The production company for this taut psychological chiller-thriller is new to me; Chesterfield-based Talking Scarlet. Patric Kearns’s direction is fast-moving – which occasionally leads to too-fast speaking on the part of his actors – with a simple but effective setting by Claire Booth – a white picket fence, a green floor-cloth, a couple of branches overhead and the whole enclosed by pitch-black tabs.

Radiating menace from his first appearance, Ben Freeman dominates as Callum, the hitherto unacknowledged son of businessman Greg (Stephen Beckett).
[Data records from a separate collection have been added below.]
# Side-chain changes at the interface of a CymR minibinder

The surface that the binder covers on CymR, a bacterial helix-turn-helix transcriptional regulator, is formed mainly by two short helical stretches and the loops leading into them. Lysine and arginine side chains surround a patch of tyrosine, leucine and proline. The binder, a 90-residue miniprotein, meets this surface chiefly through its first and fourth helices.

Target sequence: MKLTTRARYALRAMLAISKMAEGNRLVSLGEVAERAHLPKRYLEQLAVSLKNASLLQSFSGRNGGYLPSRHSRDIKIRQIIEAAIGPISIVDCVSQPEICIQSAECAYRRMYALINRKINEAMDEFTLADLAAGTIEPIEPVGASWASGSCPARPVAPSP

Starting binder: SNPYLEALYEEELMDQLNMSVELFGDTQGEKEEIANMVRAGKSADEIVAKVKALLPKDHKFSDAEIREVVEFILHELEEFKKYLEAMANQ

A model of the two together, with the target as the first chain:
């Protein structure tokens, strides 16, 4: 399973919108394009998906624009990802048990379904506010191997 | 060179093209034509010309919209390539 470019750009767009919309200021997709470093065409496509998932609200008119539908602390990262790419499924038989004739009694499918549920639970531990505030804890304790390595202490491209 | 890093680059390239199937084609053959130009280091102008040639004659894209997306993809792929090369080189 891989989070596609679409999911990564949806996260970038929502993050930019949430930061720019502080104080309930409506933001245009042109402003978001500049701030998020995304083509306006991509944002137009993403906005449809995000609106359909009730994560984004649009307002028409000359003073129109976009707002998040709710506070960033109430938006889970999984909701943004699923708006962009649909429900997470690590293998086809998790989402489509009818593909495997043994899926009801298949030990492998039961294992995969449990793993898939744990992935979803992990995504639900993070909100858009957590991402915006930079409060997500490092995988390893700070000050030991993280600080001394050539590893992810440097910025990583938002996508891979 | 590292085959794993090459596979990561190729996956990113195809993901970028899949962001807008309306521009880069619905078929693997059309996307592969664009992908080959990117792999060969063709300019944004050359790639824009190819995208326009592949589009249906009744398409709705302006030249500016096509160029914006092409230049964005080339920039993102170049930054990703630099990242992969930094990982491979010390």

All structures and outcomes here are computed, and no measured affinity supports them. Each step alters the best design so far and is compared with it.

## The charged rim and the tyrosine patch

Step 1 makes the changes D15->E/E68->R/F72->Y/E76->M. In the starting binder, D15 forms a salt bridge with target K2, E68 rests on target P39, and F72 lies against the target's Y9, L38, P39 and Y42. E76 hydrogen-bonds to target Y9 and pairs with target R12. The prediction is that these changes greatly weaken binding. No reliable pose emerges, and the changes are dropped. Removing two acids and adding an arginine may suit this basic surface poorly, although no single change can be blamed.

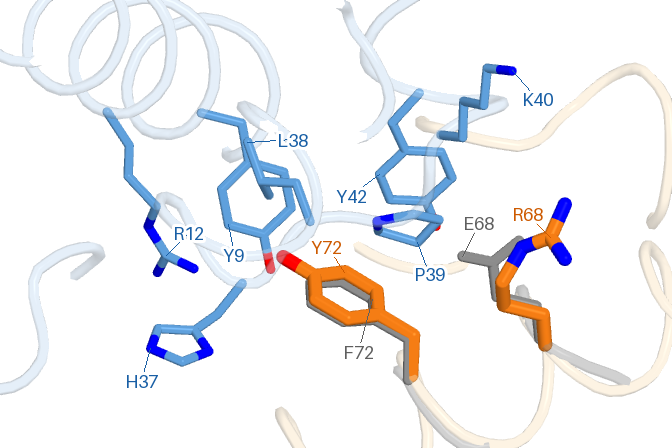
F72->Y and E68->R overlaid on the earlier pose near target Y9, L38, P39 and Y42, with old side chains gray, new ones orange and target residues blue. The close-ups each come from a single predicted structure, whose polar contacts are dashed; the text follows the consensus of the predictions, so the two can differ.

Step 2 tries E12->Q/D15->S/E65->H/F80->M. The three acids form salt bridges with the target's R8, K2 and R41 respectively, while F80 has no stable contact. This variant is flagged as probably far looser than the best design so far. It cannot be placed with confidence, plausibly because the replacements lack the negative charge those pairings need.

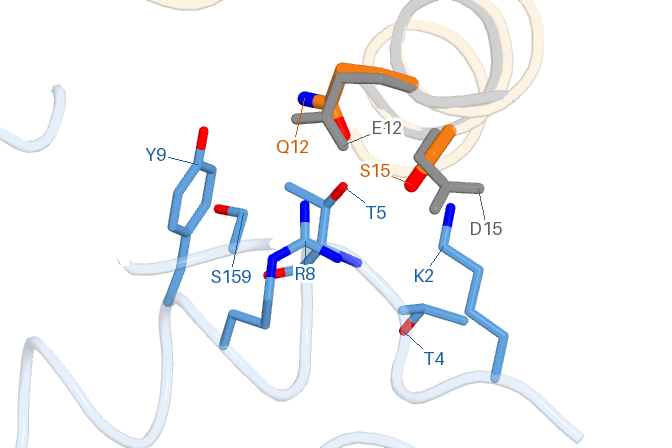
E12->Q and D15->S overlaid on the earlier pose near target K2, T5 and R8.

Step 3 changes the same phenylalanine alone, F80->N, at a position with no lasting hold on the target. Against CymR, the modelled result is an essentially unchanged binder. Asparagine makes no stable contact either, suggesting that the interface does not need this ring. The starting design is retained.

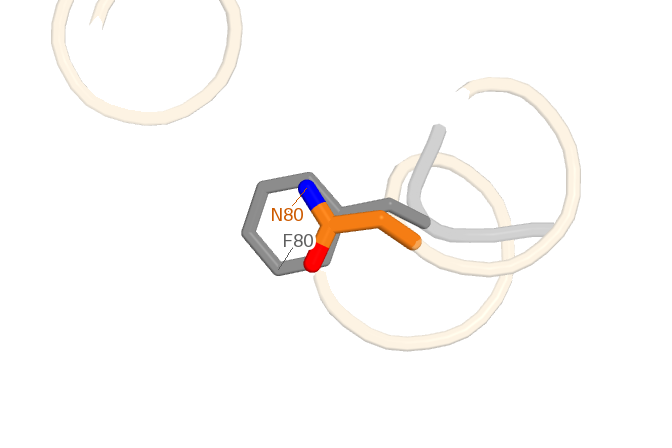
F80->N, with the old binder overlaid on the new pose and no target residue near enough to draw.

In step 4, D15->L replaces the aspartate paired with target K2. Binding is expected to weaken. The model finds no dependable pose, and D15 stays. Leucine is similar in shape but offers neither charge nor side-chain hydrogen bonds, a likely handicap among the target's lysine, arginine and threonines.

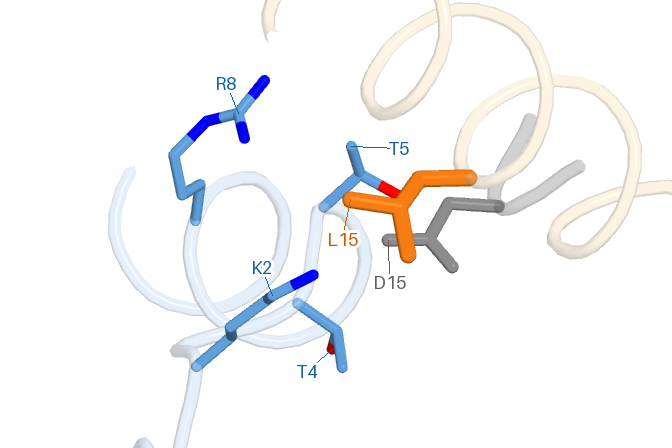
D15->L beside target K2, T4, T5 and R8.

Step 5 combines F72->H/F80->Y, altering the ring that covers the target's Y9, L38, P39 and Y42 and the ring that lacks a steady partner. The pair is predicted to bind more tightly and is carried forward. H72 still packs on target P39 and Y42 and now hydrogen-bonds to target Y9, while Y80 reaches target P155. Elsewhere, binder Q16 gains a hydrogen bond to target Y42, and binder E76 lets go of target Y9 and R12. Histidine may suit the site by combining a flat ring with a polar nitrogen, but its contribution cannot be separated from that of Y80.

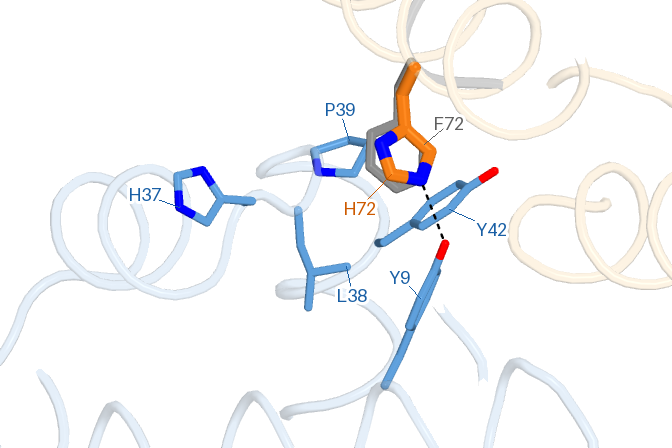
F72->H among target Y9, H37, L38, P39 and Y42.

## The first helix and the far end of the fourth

Greg, just like his two legitimate children Ben (Griffin Stevens) and Anna (Jennifer Biddall), has to face up to the choices he has made in the past as well as those which will determine the future, or lack of it.

It’s a weakness in the characterisation of all four of these people that their nastier traits are so much to the fore throughout that it’s difficult to emphasise with their subsequent dilemmas. But you can’t fault the commitment of the cast and the thoroughness of their characterisations, from the low-key beginning through to the abyss-poised ending.